Golden Rule No 1: Know your people, know your people, know your people
Can you believe it’s been two years since we published our book – time really does fly. To mark the occasion, we thought we’d publish one of the stories from the book.
This story is also relevant as we have been working with a client recently to embed the Golden Rules of Leadership into their organisation and Golden Rule No 1: Know your people, know your people, know your people has struck a particular chord for most and seems to the one that people have found easiest to implement.
Hope you enjoy the story, and remember it’s like we say when talking about this Golden Rule – if leadership really is about people, you need to know who they are and this more often than not just involves talking to them and taking an interest in them.
“To this day, Ian is still the best leader I’ve ever had
So what was it Ian did that was so different from any other leader? The short answer is this: I knew that he cared about me as an individual and he always had my best interests at heart. Yeah I know, easy to write but how did he do that?
Right from the off, even before I started the job, Ian took the time to find out all about me as a person, and I recall a telephone call that happened between us two weeks prior to me starting where he rang to welcome me to the company. Instead of doing what most people might have done, to tell me how great it is working for the organisation and what I would be doing in the first few weeks, Ian spent the entire call finding out all about me, what had made me want to join my new employer, what was I looking forward to and what was I nervous about.
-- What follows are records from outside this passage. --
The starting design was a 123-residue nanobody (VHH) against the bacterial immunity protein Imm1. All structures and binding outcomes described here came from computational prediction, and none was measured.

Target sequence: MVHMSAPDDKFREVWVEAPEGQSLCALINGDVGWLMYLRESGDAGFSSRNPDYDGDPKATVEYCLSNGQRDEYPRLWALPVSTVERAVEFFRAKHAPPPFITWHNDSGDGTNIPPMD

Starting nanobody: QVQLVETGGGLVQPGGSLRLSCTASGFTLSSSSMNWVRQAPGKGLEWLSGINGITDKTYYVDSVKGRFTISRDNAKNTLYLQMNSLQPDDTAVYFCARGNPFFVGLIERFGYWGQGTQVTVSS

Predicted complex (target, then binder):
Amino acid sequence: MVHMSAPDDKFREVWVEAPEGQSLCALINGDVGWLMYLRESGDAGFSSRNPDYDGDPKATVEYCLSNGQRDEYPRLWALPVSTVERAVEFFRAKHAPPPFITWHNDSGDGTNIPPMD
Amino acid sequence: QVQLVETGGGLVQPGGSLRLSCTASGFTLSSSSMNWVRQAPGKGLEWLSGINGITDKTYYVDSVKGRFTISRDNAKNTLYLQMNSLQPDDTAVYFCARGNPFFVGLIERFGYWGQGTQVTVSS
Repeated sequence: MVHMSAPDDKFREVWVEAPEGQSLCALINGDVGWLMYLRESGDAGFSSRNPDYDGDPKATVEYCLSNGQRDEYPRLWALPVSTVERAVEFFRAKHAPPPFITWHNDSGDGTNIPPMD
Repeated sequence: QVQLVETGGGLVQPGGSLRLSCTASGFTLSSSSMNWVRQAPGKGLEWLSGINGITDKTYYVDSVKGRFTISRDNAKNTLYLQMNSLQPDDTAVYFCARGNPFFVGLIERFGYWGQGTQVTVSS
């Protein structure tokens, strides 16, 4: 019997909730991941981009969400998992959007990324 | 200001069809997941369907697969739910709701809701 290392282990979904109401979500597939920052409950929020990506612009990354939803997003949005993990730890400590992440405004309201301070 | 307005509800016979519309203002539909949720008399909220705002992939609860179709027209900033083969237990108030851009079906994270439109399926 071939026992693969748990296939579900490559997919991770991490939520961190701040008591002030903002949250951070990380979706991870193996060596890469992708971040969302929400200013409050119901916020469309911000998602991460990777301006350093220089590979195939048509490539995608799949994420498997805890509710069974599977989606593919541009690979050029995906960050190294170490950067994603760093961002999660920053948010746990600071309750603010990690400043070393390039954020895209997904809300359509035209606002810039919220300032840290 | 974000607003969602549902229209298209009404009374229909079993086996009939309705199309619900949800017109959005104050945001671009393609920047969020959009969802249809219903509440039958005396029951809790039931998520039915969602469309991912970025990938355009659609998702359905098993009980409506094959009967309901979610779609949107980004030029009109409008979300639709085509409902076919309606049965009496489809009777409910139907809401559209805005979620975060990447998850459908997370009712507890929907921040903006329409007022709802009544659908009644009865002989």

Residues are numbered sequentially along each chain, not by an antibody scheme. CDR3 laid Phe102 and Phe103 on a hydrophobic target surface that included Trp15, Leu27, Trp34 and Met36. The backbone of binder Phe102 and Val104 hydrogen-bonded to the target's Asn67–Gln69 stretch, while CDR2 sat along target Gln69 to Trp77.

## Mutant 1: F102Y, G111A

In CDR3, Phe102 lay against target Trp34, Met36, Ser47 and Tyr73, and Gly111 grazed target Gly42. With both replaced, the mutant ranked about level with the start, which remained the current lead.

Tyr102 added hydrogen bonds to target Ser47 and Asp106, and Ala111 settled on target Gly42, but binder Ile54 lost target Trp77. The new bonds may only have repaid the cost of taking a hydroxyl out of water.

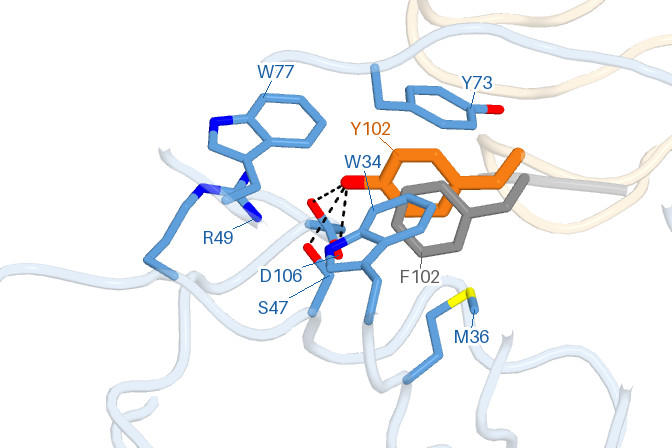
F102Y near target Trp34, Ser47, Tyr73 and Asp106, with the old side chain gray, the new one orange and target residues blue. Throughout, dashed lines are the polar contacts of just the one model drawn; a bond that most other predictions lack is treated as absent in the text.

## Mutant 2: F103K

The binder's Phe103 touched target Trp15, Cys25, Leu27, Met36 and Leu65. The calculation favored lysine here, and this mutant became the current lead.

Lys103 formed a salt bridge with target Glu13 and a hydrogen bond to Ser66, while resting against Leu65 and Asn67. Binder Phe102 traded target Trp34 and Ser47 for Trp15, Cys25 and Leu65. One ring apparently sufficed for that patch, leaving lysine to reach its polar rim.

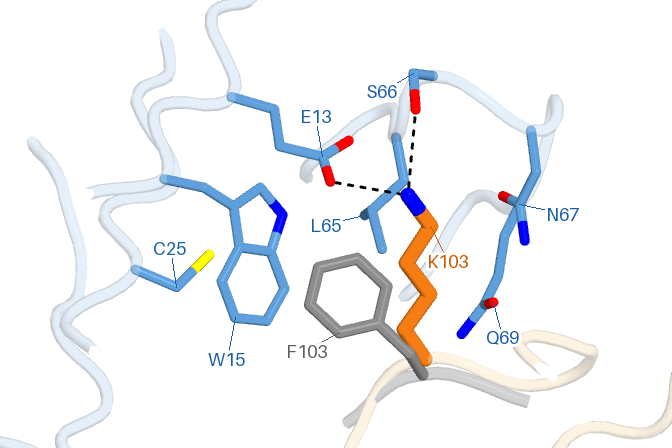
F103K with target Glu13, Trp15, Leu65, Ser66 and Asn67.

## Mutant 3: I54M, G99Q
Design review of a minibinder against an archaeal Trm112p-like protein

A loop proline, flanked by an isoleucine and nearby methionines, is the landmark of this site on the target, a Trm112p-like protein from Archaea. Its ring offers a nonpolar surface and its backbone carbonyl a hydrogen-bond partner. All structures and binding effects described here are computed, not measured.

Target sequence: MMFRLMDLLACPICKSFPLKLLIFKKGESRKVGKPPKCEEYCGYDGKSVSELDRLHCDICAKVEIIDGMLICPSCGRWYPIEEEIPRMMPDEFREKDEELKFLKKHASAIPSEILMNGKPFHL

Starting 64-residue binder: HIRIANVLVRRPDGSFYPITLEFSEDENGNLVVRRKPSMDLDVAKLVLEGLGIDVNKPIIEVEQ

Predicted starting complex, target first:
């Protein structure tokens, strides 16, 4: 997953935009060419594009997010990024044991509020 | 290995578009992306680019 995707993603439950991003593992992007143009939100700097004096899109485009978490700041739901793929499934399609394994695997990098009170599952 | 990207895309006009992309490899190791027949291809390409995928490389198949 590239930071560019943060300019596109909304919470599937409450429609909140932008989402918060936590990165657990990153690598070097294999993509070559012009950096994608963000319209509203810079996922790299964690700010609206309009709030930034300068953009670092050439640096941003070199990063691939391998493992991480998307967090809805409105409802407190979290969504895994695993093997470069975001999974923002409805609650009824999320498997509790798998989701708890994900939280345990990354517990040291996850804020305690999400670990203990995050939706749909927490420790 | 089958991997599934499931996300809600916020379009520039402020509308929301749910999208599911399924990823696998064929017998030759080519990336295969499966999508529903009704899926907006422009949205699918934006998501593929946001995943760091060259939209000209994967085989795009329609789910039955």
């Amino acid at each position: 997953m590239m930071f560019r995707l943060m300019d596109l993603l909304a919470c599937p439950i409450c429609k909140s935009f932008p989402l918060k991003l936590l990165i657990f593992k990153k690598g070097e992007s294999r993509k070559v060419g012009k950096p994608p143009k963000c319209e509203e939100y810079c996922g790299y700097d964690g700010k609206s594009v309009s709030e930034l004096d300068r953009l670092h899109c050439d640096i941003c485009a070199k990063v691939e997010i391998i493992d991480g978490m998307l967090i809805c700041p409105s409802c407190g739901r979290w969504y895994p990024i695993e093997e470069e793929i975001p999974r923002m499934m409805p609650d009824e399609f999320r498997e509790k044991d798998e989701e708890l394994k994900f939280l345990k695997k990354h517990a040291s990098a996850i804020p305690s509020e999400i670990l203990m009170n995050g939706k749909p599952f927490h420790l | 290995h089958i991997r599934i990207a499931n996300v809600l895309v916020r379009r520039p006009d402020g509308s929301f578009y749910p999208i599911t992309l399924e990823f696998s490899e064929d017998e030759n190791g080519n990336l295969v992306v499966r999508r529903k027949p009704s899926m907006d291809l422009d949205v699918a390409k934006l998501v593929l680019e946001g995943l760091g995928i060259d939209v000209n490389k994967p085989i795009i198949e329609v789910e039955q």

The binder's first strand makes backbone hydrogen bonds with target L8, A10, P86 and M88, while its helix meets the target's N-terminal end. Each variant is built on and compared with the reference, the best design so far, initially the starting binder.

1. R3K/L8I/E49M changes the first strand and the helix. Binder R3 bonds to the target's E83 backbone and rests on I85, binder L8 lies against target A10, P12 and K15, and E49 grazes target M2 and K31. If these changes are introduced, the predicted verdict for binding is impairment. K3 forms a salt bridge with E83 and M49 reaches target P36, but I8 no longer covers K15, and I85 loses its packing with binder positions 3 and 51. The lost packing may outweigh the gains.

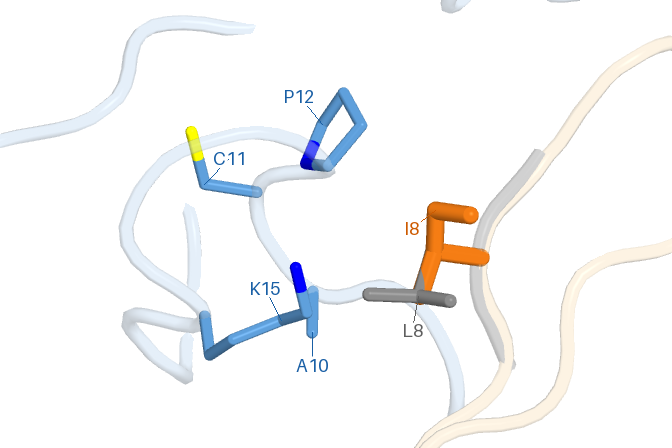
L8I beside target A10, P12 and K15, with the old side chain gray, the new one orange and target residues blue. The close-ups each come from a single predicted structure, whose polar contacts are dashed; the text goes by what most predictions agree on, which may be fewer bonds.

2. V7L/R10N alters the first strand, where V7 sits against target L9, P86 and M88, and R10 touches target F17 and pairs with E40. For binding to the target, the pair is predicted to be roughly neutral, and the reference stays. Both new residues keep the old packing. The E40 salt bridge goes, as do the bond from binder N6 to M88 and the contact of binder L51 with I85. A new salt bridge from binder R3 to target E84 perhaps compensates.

He was also fascinated with the job I was leaving (at the time I was working as a Customer Service Manager on the Leeds – London trains) and asked me lots of questions about it. Funny, only on reflection now do I think this was his strategy to get me talking about something he knew I was comfortable with, which also gave him loads of information and enabled him to establish a shared interest very early on. From then on, the subject of trains would often feature in our social conversations.
The week after this telephone call I met Ian for the first-time face to face. He walked into the office drinking from a Manchester Utd mug, and because I felt so comfortable after the call the previous week, I made some sarcastic quip about the mug – and from that moment on we never looked back.
During the entire time we worked together he constantly challenged me and never let me rest on my laurels, forcing me outside of my ‘comfort zone’. At times I found it incredibly uncomfortable and difficult, but I never once questioned his intentions. Because he had showed genuine interest and care in me as a person right from the off, and throughout the entire time we worked together; I instinctively knew he always had my best interests at heart. I often confided in Ian about things I was struggling with (as he did with me), even at one point admitting I wanted to leave and go back to the trains because this job was too hard. Instead of taking umbrage, like a lot of leaders might have done, he listened and then challenged my thinking, helping to make me realise it would have been a total backward step.
I never once felt judged by Ian. To this day he is the only boss who has ever really understood me in this way, and even though we haven’t worked together for many years, I still seek out and value his opinion.”